There were 479 households, out of which 32.8% had children under the age of 18 living with them, 59.9% were married couples living together, 7.9% had a female householder with no husband present, and 27.6% were non-families. 21.9% of all households were made up of individuals, and 11.1% had someone living alone who was 65 years of age or older. The average household size was 2.63 and the average family size was 3.09.

In the town, the population was spread out, with 27.3% under the age of 18, 7.0% from 18 to 24, 24.3% from 25 to 44, 24.0% from 45 to 64, and 17.4% who were 65 years of age or older. The median age was 40 years. For every 100 females, there were 100.2 males. For every 100 females age 18 and over, there were 97.2 males.
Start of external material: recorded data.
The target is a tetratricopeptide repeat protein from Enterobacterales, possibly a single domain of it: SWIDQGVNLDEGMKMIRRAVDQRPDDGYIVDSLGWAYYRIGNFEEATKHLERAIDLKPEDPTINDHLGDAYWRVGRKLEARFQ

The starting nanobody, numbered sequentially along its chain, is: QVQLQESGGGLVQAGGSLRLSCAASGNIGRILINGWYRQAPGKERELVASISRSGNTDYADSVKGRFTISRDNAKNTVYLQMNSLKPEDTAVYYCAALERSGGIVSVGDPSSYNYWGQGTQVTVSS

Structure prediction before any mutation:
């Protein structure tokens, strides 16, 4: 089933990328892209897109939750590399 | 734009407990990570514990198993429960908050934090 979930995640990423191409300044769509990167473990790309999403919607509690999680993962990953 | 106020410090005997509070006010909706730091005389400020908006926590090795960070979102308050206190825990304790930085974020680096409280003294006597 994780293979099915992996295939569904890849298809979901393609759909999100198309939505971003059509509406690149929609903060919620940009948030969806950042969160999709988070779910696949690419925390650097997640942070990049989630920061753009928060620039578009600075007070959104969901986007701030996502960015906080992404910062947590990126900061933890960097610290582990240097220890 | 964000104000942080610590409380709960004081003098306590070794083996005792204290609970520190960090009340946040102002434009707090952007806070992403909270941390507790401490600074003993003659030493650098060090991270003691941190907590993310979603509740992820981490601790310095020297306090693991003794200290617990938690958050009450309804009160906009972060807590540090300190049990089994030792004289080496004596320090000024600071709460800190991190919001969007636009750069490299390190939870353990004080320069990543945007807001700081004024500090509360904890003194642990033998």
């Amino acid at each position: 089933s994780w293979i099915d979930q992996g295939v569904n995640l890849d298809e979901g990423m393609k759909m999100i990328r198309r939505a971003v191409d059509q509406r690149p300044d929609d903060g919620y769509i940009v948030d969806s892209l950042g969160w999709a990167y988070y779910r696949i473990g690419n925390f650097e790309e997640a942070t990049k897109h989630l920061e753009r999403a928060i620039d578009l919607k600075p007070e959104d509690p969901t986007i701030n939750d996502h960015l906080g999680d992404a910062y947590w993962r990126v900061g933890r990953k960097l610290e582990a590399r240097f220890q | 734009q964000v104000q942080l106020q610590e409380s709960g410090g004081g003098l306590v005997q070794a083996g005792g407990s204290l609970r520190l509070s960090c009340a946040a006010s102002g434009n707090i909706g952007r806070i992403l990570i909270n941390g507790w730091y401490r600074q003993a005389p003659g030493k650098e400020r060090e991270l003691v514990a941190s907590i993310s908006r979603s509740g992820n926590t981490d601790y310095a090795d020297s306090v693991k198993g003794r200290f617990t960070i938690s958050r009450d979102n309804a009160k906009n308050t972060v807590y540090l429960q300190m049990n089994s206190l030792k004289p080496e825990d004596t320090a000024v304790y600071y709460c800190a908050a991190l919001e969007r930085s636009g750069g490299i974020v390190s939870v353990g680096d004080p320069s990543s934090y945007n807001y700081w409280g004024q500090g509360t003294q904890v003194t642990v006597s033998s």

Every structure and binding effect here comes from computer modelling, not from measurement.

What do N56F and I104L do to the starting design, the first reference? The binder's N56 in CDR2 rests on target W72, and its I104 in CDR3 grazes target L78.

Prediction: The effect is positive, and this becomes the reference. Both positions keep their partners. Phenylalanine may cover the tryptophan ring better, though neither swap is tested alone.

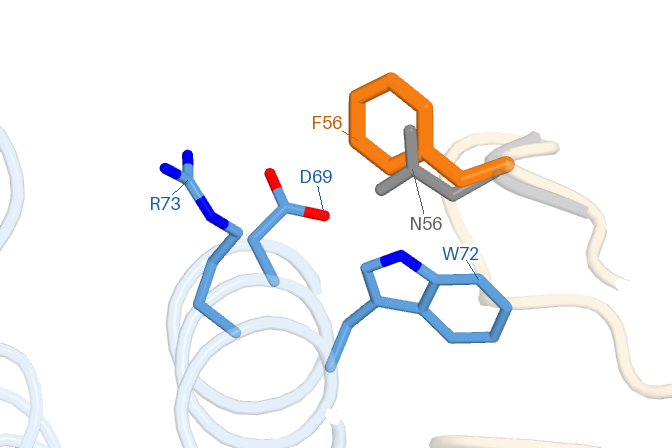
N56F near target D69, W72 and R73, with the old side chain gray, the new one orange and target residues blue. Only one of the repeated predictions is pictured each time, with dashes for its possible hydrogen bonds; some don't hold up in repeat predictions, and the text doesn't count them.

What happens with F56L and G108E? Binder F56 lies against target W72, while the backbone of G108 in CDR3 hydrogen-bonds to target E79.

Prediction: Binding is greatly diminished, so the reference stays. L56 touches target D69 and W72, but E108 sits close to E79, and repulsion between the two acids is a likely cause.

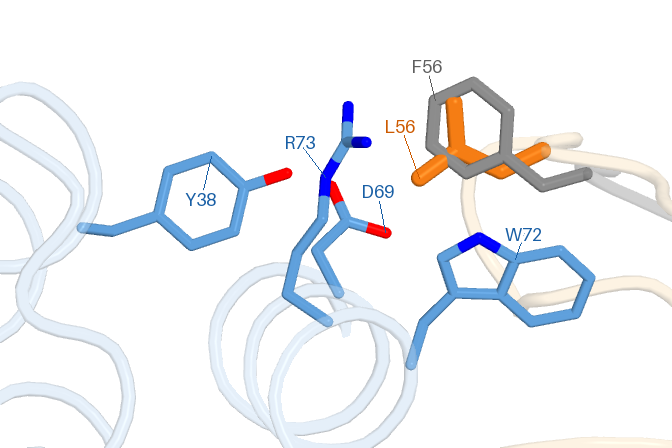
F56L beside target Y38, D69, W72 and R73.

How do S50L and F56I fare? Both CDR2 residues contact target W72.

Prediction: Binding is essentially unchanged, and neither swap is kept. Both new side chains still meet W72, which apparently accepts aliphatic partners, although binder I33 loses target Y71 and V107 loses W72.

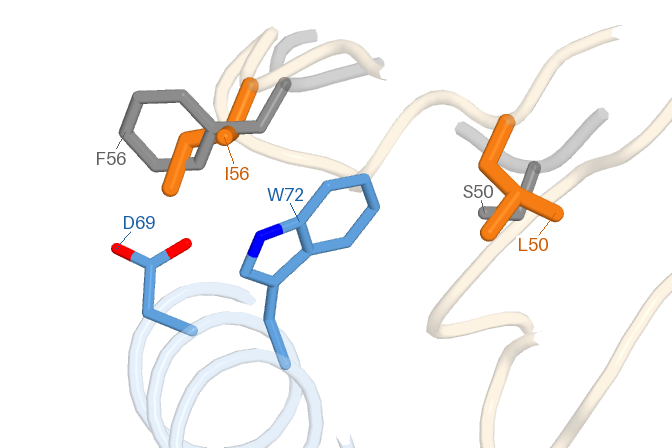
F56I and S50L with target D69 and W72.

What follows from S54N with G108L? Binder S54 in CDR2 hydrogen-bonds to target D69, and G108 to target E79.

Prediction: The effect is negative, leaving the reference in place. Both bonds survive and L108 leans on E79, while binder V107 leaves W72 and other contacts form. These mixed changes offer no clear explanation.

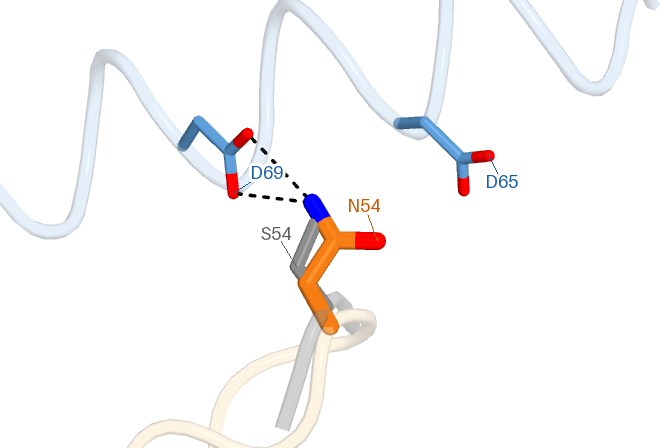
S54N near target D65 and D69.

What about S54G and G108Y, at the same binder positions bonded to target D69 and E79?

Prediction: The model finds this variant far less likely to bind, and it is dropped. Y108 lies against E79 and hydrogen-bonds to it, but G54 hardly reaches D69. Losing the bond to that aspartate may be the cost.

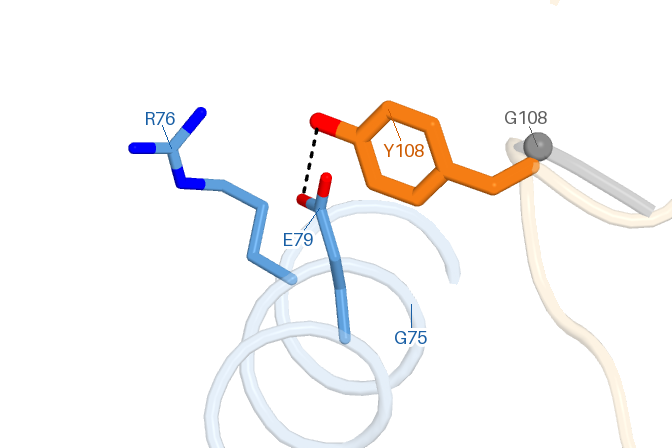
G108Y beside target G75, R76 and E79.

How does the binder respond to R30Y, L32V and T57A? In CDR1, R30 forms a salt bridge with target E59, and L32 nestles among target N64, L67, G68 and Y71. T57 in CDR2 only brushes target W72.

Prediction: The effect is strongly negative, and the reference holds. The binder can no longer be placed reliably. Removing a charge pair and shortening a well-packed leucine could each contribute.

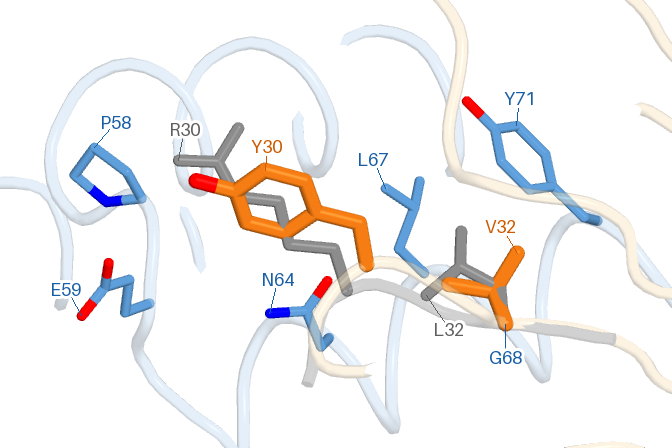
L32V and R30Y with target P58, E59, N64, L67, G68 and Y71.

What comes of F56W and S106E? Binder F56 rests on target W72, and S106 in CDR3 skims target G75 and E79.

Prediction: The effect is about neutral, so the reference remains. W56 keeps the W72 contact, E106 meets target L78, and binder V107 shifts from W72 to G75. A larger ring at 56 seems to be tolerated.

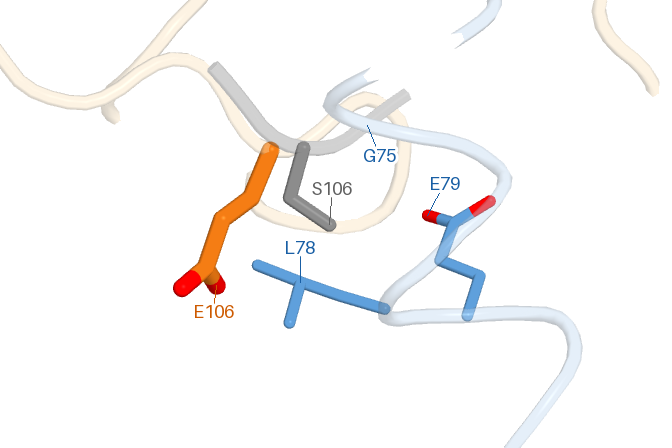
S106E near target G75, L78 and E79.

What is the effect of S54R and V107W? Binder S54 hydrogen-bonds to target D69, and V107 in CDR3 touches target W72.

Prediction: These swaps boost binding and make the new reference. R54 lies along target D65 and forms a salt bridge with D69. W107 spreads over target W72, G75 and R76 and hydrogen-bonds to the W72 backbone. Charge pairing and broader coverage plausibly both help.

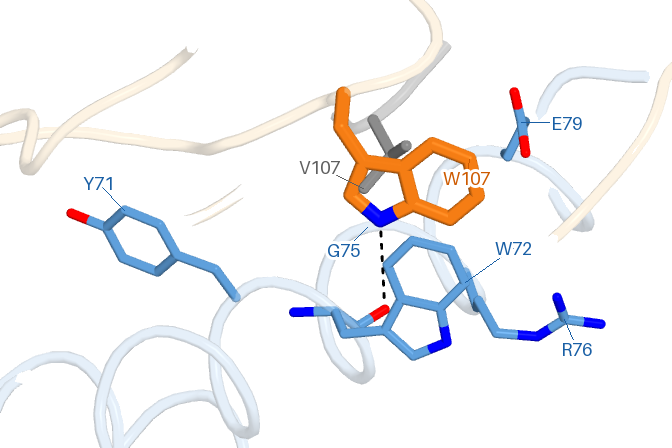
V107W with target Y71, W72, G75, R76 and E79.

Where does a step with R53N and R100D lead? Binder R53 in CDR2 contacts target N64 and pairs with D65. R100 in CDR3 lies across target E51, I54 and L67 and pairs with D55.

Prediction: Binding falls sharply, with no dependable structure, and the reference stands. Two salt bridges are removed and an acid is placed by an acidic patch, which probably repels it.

The median income for a household in the town was $27,557, and the median income for a family was $30,938. Males had a median income of $26,800 versus $20,855 for females. The per capita income for the town was $13,156. About 13.4% of families and 16.1% of the population were below the poverty line, including 26.9% of those under age 18 and 6.8% of those age 65 or over.

Historical population
| Census | Pop. | Note | %± |
| 1820 | 609 |  | — |
| 1830 | 1,115 |  | 83.1% |
| 1840 | 1,512 |  | 35.6% |
| 1850 | 1,816 |  | 20.1% |
| 1860 | 1,839 |  | 1.3% |
| 1870 | 1,636 |  | −11.0% |
| 1880 | 1,453 |  | −11.2% |
| 1890 | 1,355 |  | −6.7% |
| 1900 | 1,300 |  | −4.1% |
| 1910 | 1,260 |  | −3.1% |
| 1920 | 1,118 |  | −11.3% |
| 1930 | 936 |  | −16.3% |
| 1940 | 967 |  | 3.3% |
| 1950 | 935 |  | −3.3% |
| 1960 | 995 |  | 6.4% |
| 1970 | 1,021 |  | 2.6% |
| 1980 | 1,125 |  | 10.2% |
| 1990 | 1,176 |  | 4.5% |
| 2000 | 1,259 |  | 7.1% |
| 2010 | 1,150 |  | −8.7% |
| 2020 | 1,085 |  | −5.7% |
| 2021 (est.) | 1,077 | Decrease | −0.7% |
U.S. Decennial Census

==Communities and locations in Rushford==
- Balcom Beach - A hamlet on the north side of Rushford Lake on Route 243.
- East Rushford - A former community now covered by Rushford Lake.
- Fairview - A hamlet at the northwest corner of the town.
- Hardy Corners - A hamlet in the southwest corner of the town.
- Hillcrest - A hamlet on the south side of Rushford Lake on County Road 49.
- Kellogsville - A former community now covered by Rushford Lake.
- Rushford - The hamlet of Rushford on Route 243, west of Rushford Lake.
- Rushford Lake - A lake located on the eastern town line, so that part of the lake is in the adjacent town of Caneadea.